*** Opening of Dataset entries ***

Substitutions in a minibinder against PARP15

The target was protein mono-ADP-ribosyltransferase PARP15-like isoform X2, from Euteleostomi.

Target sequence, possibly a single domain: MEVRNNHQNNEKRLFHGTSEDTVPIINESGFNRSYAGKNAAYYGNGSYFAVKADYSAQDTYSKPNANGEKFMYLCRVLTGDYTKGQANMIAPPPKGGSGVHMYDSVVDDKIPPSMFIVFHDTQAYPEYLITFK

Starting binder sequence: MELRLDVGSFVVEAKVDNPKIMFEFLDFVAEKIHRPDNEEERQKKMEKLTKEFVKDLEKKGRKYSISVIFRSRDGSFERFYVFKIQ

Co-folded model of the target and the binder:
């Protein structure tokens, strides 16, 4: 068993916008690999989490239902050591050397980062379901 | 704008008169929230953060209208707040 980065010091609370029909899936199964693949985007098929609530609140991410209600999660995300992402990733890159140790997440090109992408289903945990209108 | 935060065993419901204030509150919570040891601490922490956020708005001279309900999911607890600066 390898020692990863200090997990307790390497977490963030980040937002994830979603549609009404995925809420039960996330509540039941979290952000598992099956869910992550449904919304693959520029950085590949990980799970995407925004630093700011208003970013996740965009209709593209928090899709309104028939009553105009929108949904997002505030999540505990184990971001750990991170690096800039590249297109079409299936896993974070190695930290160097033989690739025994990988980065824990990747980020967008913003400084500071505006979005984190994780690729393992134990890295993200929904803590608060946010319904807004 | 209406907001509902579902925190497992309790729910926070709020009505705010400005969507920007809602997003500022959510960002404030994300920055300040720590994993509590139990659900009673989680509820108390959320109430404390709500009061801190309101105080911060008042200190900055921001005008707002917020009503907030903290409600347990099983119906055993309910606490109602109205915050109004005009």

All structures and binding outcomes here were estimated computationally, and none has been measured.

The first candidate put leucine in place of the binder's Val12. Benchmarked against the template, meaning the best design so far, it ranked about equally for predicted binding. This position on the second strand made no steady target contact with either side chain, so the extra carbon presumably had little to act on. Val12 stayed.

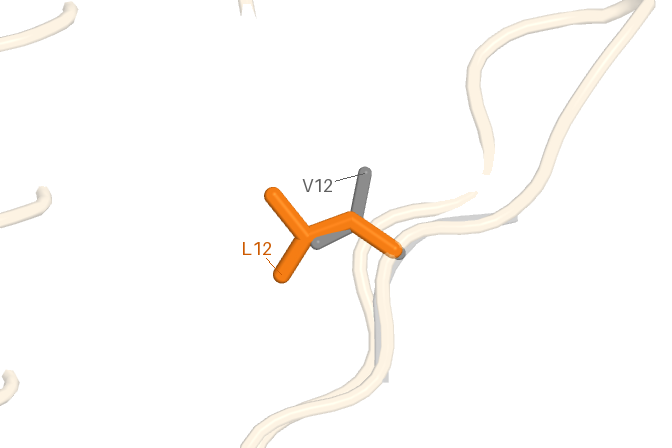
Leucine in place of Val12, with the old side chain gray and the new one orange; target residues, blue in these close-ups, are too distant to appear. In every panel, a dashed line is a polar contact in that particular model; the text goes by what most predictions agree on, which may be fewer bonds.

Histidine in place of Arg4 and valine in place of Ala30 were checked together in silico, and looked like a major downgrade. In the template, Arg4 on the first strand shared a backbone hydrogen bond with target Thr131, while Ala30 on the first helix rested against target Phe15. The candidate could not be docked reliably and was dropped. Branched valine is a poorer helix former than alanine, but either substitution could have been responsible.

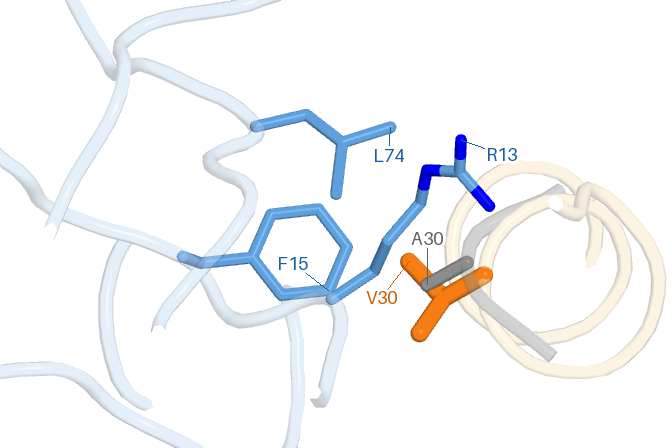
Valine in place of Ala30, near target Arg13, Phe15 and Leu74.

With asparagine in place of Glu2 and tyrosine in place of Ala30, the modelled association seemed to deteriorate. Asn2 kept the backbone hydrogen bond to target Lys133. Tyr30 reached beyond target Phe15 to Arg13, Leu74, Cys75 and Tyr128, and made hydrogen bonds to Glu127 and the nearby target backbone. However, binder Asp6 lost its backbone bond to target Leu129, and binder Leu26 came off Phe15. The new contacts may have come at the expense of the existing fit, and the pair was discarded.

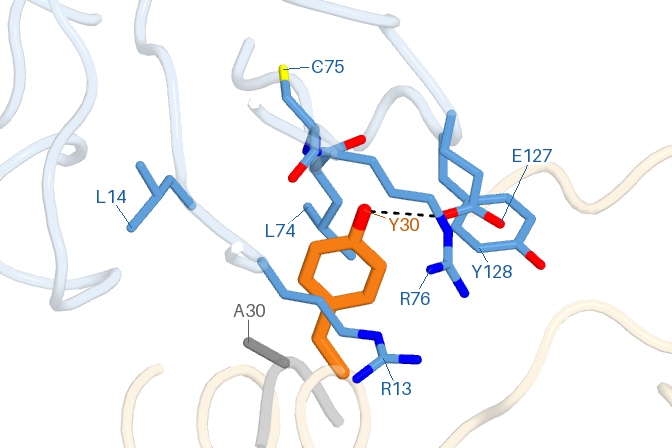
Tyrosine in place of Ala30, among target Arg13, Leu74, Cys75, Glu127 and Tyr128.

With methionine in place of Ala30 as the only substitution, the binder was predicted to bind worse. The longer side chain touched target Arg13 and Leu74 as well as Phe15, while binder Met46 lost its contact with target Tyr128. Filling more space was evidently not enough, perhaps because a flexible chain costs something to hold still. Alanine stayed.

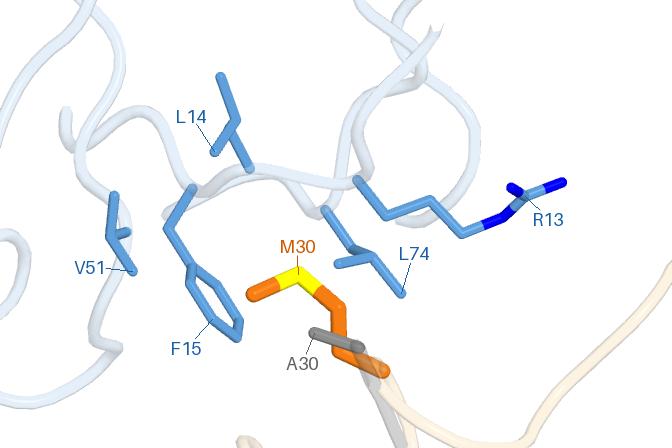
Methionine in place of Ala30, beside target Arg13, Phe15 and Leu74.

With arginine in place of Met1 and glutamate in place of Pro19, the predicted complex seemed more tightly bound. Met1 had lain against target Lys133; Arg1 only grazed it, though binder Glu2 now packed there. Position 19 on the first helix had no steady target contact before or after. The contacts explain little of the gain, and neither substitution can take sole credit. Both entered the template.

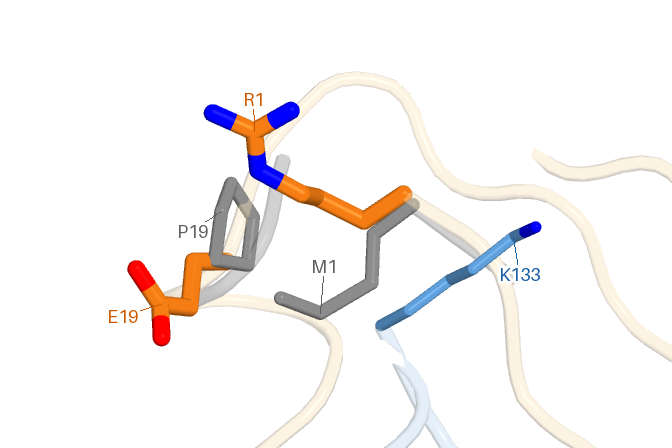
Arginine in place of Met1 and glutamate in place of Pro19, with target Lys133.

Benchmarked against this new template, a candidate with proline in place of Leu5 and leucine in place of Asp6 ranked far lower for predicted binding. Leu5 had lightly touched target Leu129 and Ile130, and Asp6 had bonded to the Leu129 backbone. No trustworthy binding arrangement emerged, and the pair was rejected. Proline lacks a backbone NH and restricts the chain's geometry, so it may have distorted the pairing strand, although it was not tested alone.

*** Close of Dataset entries ***
*** Opening of Dataset entries ***

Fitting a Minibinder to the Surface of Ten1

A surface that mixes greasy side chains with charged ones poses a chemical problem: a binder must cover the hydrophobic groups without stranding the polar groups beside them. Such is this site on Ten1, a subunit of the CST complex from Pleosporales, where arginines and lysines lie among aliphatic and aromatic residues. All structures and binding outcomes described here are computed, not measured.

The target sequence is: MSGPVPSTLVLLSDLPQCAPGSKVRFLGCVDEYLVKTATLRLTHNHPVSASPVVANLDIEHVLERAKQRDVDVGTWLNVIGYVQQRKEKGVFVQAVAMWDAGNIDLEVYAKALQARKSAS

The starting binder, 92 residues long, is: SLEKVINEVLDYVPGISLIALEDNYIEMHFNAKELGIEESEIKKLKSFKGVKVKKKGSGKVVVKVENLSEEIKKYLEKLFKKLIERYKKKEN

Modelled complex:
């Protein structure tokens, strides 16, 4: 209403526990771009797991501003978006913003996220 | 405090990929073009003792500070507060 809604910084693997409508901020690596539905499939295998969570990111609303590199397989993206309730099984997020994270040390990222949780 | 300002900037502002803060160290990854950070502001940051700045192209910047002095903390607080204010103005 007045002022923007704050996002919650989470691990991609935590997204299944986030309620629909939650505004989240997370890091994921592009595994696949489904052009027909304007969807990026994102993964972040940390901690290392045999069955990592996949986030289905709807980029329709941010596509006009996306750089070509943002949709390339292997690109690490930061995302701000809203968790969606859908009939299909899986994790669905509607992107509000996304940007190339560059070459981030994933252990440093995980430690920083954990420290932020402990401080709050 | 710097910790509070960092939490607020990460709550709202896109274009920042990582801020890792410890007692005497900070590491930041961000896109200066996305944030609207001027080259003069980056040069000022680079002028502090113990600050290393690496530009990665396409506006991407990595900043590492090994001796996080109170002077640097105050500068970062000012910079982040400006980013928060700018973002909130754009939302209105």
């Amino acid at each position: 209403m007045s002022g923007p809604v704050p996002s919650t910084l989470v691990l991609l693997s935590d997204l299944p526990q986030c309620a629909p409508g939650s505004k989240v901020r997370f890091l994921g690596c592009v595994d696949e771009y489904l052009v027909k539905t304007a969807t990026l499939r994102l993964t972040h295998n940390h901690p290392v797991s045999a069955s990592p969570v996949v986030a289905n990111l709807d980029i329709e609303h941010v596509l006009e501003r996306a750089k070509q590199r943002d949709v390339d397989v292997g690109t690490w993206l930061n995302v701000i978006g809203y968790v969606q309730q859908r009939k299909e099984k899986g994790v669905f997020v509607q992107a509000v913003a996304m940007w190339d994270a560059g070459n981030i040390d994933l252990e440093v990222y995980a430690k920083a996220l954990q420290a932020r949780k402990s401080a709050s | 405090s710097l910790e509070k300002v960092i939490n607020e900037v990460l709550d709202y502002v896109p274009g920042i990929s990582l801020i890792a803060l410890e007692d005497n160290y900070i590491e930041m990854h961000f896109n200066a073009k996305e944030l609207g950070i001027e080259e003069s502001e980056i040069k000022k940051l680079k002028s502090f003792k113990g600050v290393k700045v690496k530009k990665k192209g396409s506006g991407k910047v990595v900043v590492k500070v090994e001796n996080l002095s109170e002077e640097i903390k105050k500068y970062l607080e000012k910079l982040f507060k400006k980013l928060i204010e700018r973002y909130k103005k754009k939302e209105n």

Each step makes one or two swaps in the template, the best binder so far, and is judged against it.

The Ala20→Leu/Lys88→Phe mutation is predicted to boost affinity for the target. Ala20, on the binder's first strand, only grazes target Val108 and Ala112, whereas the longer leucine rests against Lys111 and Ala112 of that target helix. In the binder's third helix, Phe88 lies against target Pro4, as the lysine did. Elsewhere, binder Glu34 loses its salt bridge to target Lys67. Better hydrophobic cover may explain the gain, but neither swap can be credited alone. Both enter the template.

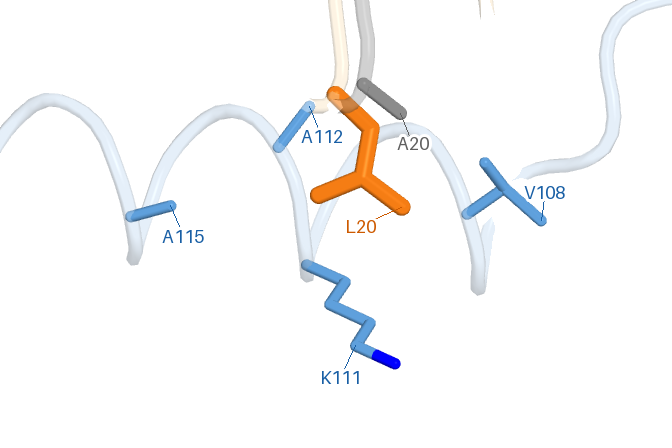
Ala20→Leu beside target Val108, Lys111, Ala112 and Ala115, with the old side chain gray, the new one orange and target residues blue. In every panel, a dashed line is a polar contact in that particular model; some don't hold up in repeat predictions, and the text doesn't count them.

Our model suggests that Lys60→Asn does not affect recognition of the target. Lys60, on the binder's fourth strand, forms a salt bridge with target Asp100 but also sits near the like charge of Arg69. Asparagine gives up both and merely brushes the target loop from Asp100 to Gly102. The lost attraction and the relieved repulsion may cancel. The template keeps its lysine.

*** Close of Dataset entries ***
*** Opening of Dataset entries ***

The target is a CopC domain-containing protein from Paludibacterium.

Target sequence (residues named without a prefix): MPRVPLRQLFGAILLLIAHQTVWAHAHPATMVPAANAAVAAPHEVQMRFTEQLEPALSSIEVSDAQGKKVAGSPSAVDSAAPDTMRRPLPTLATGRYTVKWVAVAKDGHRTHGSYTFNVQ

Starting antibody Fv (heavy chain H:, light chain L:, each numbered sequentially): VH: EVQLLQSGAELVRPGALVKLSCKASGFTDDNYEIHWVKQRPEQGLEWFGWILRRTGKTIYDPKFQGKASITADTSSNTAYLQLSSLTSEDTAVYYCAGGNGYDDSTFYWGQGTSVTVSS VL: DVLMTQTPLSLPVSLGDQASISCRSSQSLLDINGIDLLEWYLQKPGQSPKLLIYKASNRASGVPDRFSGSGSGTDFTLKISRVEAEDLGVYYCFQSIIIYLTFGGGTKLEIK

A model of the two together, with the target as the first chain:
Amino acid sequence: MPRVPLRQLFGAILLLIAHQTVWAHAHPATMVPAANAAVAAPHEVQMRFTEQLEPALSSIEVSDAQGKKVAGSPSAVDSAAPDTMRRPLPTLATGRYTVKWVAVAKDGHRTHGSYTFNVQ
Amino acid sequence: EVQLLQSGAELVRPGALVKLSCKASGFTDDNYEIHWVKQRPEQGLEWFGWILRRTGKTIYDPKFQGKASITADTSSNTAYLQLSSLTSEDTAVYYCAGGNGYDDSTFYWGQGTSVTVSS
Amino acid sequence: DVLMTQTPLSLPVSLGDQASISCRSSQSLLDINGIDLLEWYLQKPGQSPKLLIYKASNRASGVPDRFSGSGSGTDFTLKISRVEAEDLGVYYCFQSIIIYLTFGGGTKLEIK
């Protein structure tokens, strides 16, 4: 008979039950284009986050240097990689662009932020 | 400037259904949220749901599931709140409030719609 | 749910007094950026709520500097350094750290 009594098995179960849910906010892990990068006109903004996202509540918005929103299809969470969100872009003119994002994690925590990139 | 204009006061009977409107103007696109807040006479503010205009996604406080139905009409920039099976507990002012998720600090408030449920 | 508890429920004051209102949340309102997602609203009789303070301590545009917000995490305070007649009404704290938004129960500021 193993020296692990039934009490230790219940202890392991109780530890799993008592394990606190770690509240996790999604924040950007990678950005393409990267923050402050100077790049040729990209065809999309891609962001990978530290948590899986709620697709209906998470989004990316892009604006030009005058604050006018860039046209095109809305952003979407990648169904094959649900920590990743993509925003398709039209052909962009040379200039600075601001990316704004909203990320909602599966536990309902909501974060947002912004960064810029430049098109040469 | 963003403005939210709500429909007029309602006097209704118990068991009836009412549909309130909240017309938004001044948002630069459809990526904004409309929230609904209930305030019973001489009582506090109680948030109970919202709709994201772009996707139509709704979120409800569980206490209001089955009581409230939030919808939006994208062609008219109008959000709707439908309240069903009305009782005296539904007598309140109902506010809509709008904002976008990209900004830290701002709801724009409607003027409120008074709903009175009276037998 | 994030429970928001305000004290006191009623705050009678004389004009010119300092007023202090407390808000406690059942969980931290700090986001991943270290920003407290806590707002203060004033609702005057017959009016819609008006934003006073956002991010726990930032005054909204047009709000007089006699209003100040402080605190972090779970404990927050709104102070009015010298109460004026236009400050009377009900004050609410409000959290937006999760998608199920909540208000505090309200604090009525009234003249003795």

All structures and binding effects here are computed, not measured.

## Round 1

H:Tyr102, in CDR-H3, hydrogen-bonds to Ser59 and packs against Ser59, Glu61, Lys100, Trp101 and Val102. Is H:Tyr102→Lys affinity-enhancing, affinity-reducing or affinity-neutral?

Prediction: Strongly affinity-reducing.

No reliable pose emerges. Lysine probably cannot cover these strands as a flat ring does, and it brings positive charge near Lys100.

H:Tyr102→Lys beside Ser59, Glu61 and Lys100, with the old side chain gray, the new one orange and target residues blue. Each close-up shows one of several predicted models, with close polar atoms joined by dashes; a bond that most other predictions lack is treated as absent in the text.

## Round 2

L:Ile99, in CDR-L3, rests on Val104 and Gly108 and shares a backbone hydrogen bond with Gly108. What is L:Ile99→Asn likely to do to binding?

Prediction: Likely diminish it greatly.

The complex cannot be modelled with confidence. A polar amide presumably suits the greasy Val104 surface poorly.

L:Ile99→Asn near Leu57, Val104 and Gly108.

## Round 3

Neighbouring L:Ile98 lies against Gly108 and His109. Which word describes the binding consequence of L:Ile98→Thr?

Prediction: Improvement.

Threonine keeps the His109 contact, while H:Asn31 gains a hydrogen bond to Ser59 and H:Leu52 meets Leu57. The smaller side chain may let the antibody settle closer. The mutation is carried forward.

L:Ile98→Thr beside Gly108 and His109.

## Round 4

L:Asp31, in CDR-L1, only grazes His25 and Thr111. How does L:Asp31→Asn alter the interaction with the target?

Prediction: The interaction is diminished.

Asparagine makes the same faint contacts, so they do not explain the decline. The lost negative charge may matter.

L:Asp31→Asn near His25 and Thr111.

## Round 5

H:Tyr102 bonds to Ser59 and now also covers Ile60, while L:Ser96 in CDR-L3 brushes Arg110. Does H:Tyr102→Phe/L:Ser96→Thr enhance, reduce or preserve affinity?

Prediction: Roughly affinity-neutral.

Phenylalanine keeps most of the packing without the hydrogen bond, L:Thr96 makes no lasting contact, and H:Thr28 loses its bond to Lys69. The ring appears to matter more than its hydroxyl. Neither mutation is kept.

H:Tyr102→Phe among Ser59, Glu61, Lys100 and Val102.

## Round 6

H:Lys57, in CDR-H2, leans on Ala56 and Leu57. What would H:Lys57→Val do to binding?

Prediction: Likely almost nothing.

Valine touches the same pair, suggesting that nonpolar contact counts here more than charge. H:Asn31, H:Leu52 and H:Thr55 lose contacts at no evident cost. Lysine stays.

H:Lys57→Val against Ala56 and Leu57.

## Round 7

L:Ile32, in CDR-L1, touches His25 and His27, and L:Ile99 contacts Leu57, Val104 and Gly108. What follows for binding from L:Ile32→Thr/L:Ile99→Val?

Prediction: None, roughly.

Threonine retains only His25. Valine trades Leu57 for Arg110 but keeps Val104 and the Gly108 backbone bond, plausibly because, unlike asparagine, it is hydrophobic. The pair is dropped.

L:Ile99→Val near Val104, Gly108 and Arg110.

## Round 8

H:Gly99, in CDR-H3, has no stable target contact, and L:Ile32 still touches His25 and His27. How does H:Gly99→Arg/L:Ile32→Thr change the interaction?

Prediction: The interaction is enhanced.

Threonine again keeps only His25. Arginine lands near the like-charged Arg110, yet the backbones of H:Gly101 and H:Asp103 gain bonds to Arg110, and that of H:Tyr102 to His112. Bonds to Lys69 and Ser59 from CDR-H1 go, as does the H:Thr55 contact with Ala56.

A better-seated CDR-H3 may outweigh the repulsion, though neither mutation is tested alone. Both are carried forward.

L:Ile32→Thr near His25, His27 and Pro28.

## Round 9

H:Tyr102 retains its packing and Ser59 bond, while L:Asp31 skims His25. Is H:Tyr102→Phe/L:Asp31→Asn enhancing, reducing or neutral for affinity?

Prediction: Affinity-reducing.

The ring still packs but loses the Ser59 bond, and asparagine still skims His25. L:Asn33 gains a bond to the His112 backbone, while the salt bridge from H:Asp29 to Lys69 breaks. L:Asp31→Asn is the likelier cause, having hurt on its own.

*** Close of Dataset entries ***

• **Task requirements**: Every line above from the line with "Substitutions in a minibinder against PARP15" to the line with "Target sequence, possibly", both included, must be reproduced exactly, and no other line may appear.

• **Exercise solution**:
Substitutions in a minibinder against PARP15

The target was protein mono-ADP-ribosyltransferase PARP15-like isoform X2, from Euteleostomi.

Target sequence, possibly a single domain: MEVRNNHQNNEKRLFHGTSEDTVPIINESGFNRSYAGKNAAYYGNGSYFAVKADYSAQDTYSKPNANGEKFMYLCRVLTGDYTKGQANMIAPPPKGGSGVHMYDSVVDDKIPPSMFIVFHDTQAYPEYLITFK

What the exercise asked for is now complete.